Picture from: kerjanya.net
Oleh:
Nur Sholikhah
“ Mbak, sebentar lagi musim pemilu
ya?,” tanya seorang ibu yang ku tahu namanya bu Harto.
“
Iya bu, dengar-dengar suami ibu mencalonkan sebagai kades ya?"
“
Betul mbak, nanti jangan lupa pilih bapak ya!” ucapnya dengan senyum yang
melebar.
Percakapan
pagi di sebuah toko sayuran itu membuatku tersenyum geli. Bukan karena
perkataan istri calon kades itu, tapi karna ada hal lain yang sedang terjadi di
waktu yang bersamaan. Toko sayuran itu tidak hanya menjual berbagai macam
sayuran dan tetek bengeknya, melainkan juga kebutuhan pokok perdapuran seperti
beras, telur dan minyak goreng. Kalau bisa dibilang, toko ini lumayan lengkap.
Aku
melirik pada kebutuhan pokok yang kusebutkan tadi, si beras yang tergeletak di
karung-karung, para telur yang terlentang di peti-peti kayu randu dan minyak
goreng yang berbaris rapi di rak dekat pintu. Mereka bertiga sangat beruntung
karena ikut dijual di toko ini. Setidaknya mereka punya kesempatan untuk
memperebutkan suara keluarga para calon kades. Kusentuh mereka dengan lembut
untuk memastikan bahwa mereka baik-baik saja.
Matahari
mulai terasa terik di kepala, aku baru menyadari bahwa kerudung yang ku pakai
begitu tipis hingga angin-angin lembut itu membelai rambutku. Aku berjalan pulang
dengan menenteng sayuran di tangan, tak lupa kusapa setiap orang yang kukenal. Di
sebuah pertigaan gang kecil, kulihat 3 orang lelaki yang sedang asyik memasang
spanduk dengan foto dua orang yang tersenyum. Seorang bapak berkumis yang
tampak gagah dan seorang lelaki yang ku tahu masih jomblo itu adalah pasangan
calon kades dan wakades.
“
Bu Harto pasti sebentar lagi akan memborong minyak goreng,” gumamku dalam hati.

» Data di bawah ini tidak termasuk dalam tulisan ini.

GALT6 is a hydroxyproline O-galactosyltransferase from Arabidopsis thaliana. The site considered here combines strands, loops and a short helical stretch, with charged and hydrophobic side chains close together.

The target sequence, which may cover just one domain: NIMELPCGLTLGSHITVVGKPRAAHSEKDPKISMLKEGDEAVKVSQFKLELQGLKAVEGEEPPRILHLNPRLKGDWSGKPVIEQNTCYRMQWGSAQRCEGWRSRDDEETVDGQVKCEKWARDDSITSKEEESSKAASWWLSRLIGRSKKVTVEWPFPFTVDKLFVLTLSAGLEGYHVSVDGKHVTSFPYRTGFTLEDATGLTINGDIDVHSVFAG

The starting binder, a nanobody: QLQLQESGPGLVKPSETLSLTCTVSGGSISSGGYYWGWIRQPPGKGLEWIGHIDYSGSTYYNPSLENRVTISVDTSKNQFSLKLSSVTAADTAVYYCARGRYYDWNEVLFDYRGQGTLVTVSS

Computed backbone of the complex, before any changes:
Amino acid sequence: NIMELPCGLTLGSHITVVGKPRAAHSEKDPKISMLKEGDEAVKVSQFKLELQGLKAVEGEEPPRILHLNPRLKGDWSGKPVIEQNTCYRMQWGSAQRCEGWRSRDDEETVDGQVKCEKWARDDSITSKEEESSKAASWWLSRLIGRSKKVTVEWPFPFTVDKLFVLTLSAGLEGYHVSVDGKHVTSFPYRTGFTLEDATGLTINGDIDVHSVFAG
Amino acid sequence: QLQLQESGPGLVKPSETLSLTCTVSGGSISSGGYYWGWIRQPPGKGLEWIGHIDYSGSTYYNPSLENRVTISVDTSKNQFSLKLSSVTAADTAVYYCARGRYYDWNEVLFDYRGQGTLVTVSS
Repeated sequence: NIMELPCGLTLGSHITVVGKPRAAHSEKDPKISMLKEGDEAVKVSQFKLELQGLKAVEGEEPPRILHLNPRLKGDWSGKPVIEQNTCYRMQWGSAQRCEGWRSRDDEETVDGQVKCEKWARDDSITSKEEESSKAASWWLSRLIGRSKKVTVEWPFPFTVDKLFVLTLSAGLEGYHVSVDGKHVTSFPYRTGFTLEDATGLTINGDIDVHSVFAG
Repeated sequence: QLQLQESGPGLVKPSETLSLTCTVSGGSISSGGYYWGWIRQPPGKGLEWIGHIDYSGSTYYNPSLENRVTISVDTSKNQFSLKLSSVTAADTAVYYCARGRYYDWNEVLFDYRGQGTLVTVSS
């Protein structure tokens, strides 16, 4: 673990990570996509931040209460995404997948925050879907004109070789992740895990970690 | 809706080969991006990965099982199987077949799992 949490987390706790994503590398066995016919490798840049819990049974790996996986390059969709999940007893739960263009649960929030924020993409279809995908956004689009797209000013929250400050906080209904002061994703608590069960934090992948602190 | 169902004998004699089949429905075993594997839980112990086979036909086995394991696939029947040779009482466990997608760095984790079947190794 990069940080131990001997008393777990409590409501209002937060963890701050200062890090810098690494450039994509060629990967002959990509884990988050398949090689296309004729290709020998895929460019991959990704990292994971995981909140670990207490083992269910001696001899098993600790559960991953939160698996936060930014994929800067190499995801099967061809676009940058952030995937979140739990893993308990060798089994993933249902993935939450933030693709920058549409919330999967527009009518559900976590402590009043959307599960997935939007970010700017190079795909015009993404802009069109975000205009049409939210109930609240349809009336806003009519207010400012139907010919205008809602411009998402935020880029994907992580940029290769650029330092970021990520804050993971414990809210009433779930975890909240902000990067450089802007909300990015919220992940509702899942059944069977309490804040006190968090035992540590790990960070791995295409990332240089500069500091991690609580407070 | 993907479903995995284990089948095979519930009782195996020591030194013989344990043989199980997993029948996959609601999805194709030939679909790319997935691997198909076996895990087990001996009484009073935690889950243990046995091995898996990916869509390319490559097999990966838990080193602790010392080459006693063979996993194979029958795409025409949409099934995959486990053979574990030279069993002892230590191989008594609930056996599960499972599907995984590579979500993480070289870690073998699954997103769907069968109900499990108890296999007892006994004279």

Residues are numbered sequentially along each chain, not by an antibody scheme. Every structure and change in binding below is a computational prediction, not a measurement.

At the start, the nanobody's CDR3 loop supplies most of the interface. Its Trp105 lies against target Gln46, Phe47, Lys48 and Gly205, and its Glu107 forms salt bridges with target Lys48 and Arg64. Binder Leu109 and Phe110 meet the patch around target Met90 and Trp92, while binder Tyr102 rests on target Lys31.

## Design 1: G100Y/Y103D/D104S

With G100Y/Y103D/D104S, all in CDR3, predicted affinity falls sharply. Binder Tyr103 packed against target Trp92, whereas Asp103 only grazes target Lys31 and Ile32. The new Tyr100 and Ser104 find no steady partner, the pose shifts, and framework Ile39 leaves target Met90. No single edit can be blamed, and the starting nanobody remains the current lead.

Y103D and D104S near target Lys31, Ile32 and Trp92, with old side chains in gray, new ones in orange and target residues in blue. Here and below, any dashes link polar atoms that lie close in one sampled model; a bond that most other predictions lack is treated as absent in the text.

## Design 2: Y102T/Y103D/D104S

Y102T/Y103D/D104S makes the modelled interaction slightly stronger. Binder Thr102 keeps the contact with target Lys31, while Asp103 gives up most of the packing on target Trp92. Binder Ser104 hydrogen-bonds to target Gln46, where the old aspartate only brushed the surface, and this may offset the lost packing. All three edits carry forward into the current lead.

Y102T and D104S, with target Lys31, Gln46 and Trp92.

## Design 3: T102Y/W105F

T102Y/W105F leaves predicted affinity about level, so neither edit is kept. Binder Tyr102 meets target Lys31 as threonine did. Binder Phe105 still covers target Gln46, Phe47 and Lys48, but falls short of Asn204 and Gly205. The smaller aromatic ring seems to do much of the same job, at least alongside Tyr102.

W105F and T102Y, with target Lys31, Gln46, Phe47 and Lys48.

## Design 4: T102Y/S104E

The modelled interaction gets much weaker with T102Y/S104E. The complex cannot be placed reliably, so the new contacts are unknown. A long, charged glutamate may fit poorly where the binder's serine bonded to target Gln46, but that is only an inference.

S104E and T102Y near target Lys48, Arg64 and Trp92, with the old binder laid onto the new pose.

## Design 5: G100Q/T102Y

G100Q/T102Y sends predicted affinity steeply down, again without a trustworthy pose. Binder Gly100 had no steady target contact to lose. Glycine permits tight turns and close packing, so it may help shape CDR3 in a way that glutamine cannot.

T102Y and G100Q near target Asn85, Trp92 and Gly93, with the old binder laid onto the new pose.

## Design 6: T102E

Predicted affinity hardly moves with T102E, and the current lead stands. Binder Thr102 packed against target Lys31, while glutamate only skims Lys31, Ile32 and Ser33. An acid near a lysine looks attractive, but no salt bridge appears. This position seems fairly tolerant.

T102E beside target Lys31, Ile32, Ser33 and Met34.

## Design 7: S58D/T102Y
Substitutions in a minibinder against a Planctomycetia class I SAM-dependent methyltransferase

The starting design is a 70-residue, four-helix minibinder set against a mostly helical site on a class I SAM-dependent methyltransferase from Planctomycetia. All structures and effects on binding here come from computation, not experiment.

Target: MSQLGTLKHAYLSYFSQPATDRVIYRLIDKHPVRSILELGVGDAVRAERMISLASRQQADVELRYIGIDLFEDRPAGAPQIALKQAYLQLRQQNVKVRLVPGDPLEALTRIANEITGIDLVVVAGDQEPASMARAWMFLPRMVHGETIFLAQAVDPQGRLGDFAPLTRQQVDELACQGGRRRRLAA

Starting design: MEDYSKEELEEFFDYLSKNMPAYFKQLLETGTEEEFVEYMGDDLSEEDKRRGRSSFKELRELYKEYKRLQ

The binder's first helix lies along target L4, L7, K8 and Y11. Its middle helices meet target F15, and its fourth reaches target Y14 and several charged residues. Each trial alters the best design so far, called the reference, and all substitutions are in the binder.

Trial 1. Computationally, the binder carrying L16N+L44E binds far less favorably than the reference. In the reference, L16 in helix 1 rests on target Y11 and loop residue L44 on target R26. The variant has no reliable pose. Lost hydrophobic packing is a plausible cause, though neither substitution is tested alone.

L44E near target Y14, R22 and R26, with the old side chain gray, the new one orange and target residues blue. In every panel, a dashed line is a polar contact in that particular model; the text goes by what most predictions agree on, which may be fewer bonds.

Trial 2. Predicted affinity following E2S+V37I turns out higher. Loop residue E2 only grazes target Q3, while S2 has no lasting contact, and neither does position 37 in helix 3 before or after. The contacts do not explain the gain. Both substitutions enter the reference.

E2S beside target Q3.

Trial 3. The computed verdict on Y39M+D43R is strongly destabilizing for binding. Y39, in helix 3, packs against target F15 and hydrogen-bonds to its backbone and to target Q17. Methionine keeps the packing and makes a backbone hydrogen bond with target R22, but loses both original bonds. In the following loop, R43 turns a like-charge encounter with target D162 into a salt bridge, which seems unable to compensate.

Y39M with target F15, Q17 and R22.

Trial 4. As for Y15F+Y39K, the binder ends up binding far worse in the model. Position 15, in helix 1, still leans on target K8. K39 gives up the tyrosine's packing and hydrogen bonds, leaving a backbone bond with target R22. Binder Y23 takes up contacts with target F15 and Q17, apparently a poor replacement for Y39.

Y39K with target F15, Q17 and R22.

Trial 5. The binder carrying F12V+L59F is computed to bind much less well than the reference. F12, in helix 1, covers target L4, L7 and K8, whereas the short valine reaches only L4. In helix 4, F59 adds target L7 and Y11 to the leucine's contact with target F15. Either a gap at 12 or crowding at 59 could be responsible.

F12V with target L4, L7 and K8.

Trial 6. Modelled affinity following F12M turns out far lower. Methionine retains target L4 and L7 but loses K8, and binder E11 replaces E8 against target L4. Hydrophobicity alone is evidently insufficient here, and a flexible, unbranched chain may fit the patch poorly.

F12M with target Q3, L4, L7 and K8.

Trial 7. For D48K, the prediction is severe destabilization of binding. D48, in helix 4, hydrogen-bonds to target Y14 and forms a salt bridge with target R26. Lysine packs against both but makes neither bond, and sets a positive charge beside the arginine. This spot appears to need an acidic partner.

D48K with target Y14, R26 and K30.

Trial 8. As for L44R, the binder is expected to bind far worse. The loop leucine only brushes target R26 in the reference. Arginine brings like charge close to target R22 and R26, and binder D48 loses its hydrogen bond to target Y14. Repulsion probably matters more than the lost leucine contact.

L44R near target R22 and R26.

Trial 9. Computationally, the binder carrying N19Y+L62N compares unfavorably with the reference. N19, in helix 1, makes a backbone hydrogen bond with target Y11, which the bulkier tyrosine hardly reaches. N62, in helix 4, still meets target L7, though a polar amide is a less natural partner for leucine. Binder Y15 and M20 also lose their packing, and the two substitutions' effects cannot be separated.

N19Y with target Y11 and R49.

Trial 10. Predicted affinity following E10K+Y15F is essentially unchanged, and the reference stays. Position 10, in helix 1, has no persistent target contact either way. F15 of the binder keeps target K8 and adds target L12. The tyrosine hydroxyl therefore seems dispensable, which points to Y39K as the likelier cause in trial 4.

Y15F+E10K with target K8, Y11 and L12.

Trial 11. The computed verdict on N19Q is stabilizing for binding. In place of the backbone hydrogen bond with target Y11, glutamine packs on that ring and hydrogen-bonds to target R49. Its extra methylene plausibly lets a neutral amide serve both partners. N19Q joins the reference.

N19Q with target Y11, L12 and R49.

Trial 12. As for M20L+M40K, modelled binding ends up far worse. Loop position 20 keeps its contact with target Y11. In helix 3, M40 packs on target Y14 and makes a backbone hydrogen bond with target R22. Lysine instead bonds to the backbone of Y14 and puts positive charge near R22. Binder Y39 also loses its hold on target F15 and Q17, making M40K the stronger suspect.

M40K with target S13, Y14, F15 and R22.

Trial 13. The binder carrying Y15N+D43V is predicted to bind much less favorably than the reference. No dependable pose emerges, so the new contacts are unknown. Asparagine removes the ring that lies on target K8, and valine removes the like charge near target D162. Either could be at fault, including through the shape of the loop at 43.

Aku hanya berani berbisik pada diriku sendiri, bukan pada orang lain. Aku tahu
mungkin sebagian dari kami, penduduk kampung ini, merasa senang saat pemilu
akan tiba. Mereka akan mendapatkan rejeki yang terduga dari orang-orang yang
mendadak dermawan. Uang, beras, kaos gratis yang bisa dipakai saat menggarap
sawah, dan minyak goreng yang tiba-tiba berharga murah.
“
Alhamdulillah nduk, ibu baru saja dapat uang dari pak Tono,” kata ibu pada
suatu sore.
“
Berapa bu?”
“
20 ribu, lumayan bisa buat beli beras 2 kg. Bapakmu juga dapat kaos,”
Aku
hanya mengangguk, tidak bisa menimpali perkataan ibu. Aku takut dibilang sok
tahu dan sok suci kalau aku menolak semua itu. Sementara wajah ibu terlihat
begitu senang, karna baginya uang sebanyak itu sudah mampu melegakan hatinya.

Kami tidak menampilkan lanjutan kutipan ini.